Restate word for word the lines of the entries below, starting with the line that holds "# Substitutions in" and ending with the line that holds "Predicted complex (target, then", and no others.

** Opening Provided information block **

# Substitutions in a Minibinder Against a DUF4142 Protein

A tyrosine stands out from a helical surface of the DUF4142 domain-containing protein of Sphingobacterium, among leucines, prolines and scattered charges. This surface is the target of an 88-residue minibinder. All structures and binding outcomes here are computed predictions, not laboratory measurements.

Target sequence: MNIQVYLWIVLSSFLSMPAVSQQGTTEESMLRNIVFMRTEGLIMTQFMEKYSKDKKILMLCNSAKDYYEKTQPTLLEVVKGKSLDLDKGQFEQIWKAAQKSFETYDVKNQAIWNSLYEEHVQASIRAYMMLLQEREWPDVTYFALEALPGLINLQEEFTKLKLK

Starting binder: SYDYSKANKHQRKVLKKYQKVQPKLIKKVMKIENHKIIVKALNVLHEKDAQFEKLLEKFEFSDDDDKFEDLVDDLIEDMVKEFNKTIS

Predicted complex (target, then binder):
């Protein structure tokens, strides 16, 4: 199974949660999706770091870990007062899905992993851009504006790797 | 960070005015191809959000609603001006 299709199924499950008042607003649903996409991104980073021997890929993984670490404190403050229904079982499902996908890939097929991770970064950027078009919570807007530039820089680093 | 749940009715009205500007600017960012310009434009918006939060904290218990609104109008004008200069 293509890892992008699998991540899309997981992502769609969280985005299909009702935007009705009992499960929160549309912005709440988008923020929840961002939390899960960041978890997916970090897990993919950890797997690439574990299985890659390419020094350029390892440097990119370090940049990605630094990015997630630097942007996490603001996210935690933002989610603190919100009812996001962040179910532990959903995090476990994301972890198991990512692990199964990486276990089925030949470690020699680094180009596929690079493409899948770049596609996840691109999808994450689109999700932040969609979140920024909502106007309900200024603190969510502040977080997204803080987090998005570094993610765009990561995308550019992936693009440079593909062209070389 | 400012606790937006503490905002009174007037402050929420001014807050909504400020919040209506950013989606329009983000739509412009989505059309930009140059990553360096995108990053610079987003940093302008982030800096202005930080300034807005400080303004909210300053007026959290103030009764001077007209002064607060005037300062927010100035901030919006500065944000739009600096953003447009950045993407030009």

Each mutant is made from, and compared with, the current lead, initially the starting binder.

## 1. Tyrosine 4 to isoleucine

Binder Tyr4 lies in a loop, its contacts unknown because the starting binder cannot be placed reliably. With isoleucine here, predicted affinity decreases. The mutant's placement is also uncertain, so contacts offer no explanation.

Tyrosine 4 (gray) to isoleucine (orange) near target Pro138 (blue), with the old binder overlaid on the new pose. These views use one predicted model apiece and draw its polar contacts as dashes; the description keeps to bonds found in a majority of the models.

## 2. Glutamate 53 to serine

** Closing Provided information block **
** Opening Provided information block **

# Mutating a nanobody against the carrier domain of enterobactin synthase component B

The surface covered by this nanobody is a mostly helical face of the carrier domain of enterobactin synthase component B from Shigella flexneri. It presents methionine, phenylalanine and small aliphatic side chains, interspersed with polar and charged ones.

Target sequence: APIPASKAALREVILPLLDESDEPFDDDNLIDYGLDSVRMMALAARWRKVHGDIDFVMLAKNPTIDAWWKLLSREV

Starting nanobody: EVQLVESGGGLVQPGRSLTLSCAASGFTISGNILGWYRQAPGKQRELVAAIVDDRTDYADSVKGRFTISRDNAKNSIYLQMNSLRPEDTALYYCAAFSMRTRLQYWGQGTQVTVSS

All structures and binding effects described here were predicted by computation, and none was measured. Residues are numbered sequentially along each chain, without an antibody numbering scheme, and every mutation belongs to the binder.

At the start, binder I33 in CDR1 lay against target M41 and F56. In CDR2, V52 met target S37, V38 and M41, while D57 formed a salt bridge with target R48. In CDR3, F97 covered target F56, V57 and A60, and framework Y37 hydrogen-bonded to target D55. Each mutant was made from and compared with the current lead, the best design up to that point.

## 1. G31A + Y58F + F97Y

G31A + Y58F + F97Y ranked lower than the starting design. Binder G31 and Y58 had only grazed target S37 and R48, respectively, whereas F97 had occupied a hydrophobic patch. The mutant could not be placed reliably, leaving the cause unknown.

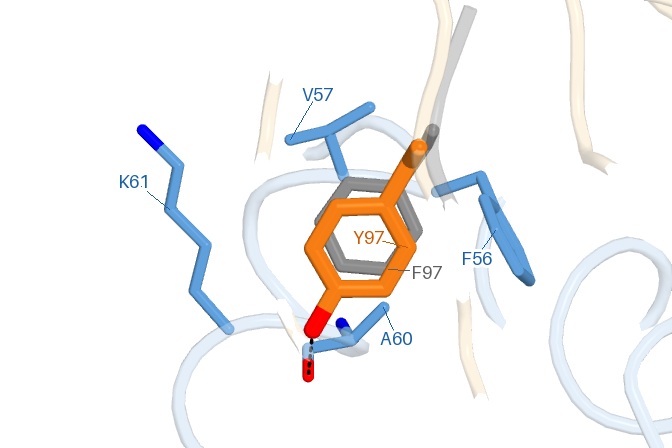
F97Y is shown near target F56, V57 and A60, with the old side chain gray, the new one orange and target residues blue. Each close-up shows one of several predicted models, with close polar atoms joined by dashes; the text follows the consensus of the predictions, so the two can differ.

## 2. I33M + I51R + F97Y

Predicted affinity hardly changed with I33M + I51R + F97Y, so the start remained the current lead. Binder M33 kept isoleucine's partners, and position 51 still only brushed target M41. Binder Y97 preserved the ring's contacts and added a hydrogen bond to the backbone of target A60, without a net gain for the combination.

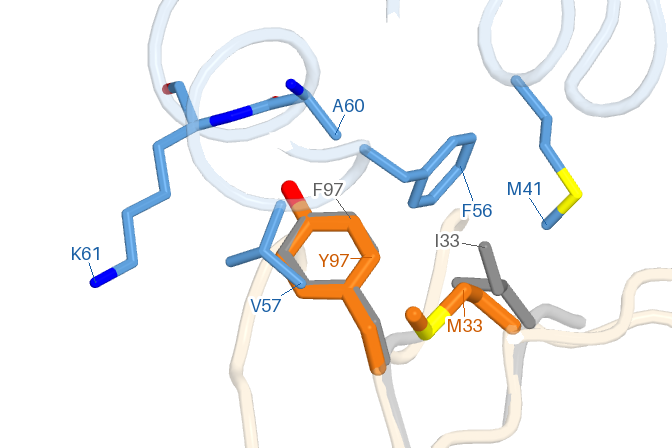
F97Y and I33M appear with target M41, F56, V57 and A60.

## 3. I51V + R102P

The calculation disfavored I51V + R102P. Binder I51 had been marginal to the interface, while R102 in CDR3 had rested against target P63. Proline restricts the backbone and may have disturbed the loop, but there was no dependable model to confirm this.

** Closing Provided information block **

**Expected answer**
# Substitutions in a Minibinder Against a DUF4142 Protein

A tyrosine stands out from a helical surface of the DUF4142 domain-containing protein of Sphingobacterium, among leucines, prolines and scattered charges. This surface is the target of an 88-residue minibinder. All structures and binding outcomes here are computed predictions, not laboratory measurements.

Target sequence: MNIQVYLWIVLSSFLSMPAVSQQGTTEESMLRNIVFMRTEGLIMTQFMEKYSKDKKILMLCNSAKDYYEKTQPTLLEVVKGKSLDLDKGQFEQIWKAAQKSFETYDVKNQAIWNSLYEEHVQASIRAYMMLLQEREWPDVTYFALEALPGLINLQEEFTKLKLK

Starting binder: SYDYSKANKHQRKVLKKYQKVQPKLIKKVMKIENHKIIVKALNVLHEKDAQFEKLLEKFEFSDDDDKFEDLVDDLIEDMVKEFNKTIS

Predicted complex (target, then binder):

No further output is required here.